The records

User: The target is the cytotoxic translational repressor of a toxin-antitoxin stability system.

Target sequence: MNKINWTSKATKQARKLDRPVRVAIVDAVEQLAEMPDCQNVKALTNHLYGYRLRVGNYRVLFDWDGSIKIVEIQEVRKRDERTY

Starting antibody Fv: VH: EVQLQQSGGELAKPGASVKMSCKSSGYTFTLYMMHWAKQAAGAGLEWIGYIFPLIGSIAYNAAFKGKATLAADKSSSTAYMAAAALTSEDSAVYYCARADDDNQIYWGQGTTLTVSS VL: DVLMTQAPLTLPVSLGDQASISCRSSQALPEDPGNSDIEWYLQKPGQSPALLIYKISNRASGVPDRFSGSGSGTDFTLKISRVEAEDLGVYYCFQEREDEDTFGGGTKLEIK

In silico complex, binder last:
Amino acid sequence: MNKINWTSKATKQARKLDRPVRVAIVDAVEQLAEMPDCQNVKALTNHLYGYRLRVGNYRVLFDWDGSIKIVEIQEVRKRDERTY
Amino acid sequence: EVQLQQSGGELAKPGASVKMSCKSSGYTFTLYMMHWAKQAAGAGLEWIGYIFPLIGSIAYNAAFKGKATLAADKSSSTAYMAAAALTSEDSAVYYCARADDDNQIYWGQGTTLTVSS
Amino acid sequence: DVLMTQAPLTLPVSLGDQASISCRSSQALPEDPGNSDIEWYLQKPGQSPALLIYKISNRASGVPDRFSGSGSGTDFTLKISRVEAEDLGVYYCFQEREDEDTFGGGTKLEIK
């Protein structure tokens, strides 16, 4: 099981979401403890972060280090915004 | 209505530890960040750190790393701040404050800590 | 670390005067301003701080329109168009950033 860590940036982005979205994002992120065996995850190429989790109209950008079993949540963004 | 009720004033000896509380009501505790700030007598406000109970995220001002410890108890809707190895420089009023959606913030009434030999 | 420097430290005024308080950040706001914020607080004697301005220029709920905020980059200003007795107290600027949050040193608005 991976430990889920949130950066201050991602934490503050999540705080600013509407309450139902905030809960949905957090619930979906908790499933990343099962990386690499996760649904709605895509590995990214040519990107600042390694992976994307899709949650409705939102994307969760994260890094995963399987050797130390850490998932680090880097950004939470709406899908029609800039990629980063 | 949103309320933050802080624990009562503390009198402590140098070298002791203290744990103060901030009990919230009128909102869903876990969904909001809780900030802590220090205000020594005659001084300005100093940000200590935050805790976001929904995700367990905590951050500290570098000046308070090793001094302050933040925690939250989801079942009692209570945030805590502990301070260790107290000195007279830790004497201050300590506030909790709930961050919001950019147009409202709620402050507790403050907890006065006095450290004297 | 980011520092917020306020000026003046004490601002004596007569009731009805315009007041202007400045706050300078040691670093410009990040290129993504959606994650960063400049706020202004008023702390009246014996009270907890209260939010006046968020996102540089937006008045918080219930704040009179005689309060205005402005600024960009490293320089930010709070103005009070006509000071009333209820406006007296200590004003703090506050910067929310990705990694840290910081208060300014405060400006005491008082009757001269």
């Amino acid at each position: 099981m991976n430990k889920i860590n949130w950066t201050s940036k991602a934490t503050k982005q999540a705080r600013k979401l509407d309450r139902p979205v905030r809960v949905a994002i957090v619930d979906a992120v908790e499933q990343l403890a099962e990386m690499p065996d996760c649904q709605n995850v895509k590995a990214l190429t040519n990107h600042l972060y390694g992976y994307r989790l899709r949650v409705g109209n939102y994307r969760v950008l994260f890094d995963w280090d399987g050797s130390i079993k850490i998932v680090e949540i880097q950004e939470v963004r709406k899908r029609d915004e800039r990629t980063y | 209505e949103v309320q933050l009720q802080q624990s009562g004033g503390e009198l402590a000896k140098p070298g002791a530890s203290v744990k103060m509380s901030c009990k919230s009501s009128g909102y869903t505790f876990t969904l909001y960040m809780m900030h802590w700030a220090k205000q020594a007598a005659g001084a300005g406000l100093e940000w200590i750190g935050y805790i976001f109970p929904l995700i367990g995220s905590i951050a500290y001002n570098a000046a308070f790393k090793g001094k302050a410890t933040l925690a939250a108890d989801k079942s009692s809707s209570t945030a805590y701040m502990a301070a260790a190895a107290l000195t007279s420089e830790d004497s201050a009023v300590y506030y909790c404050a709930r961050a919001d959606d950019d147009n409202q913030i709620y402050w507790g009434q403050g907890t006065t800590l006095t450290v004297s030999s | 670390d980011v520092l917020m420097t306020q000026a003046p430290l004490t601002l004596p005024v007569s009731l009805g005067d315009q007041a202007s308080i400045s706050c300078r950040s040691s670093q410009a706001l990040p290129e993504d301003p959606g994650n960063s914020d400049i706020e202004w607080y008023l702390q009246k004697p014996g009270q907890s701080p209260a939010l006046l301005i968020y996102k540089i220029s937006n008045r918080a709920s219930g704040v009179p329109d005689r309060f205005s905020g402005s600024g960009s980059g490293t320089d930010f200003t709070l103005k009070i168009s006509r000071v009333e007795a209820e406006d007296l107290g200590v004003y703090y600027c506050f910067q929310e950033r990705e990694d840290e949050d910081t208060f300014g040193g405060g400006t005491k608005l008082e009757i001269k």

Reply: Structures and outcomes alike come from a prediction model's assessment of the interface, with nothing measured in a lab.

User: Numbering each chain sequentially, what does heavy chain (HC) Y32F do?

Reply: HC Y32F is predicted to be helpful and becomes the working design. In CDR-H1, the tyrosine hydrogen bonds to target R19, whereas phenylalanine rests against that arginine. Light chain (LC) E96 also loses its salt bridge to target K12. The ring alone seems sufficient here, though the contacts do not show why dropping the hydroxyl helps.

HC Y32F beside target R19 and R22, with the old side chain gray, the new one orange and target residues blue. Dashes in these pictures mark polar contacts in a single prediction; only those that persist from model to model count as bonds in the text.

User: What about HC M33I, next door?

--

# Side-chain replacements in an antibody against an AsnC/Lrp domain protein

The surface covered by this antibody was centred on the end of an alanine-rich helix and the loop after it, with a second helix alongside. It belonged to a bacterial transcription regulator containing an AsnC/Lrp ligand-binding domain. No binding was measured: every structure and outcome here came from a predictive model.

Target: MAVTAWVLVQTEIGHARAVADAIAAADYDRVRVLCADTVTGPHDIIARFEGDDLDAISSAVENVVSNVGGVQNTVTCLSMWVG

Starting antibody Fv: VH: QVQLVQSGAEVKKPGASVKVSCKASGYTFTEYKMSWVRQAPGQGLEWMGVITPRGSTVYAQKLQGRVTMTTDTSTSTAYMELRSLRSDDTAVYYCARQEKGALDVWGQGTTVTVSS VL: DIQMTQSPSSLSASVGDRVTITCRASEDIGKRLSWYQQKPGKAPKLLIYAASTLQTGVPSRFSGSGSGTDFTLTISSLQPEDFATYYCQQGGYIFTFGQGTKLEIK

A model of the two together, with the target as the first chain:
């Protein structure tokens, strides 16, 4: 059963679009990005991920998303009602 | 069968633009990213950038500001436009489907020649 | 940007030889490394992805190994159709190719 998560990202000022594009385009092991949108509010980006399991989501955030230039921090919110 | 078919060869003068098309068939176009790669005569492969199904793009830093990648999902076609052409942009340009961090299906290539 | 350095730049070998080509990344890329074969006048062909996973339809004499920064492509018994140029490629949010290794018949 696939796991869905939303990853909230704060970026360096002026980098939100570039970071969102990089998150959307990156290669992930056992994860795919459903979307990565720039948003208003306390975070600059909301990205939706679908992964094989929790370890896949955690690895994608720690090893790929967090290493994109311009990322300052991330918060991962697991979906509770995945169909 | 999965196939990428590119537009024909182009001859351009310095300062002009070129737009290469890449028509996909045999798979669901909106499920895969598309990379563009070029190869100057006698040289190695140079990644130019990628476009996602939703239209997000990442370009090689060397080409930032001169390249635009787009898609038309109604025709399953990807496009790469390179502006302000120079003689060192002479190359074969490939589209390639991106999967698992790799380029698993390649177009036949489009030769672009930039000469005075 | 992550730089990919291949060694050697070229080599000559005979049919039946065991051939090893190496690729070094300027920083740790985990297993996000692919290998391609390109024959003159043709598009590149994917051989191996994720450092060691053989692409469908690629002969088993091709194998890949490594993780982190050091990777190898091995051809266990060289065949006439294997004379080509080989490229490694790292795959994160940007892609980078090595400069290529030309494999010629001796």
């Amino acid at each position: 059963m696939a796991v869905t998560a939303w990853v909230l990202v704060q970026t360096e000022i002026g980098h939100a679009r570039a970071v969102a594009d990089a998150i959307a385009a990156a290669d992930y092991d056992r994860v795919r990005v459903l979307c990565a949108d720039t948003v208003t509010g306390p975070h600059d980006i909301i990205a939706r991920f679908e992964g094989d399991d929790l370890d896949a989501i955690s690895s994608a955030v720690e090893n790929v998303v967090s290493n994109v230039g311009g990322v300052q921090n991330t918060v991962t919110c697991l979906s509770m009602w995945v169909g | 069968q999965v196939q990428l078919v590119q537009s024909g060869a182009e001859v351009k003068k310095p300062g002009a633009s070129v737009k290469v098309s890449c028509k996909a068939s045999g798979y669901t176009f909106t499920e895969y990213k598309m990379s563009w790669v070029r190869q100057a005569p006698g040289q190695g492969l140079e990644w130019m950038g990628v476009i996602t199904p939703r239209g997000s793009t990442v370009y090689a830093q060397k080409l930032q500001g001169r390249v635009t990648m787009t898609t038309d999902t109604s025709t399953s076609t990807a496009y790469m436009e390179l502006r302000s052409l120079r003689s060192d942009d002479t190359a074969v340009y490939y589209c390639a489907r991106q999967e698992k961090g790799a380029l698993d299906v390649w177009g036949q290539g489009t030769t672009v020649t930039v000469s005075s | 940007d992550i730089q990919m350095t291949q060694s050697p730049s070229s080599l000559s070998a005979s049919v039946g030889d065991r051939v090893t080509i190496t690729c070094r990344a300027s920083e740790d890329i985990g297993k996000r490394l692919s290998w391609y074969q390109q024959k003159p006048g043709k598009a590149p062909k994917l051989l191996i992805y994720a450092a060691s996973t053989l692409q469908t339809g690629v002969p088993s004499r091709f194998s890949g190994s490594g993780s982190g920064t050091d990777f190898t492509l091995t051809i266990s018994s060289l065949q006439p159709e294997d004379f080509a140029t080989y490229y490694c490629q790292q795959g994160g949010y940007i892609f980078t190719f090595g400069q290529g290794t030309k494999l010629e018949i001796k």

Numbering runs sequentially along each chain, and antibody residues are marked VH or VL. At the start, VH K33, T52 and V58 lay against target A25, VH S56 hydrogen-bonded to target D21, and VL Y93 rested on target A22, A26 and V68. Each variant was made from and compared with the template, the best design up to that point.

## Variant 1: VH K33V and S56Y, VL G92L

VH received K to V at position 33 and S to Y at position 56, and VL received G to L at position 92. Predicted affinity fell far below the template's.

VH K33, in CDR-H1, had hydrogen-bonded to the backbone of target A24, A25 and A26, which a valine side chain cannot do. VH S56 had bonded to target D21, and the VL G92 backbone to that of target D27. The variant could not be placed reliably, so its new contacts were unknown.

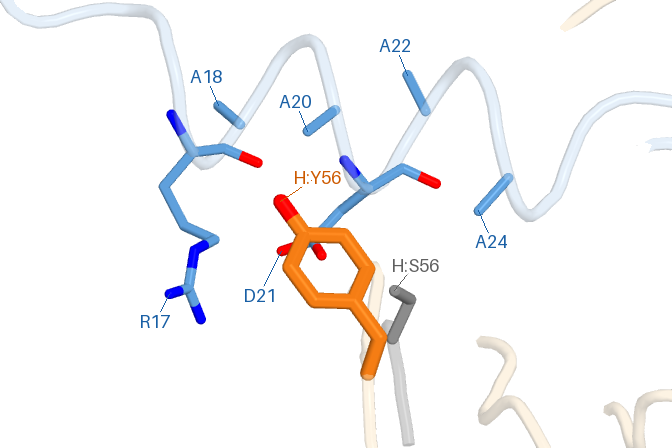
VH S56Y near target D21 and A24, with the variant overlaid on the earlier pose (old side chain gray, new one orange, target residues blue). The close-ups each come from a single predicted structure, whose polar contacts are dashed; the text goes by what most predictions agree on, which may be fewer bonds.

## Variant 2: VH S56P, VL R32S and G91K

Brief
Show all lines in the entries above where the string "measured" appears.

Solved exercise
Reply: Structures and outcomes alike come from a prediction model's assessment of the interface, with nothing measured in a lab.
The surface covered by this antibody was centred on the end of an alanine-rich helix and the loop after it, with a second helix alongside. It belonged to a bacterial transcription regulator containing an AsnC/Lrp ligand-binding domain. No binding was measured: every structure and outcome here came from a predictive model.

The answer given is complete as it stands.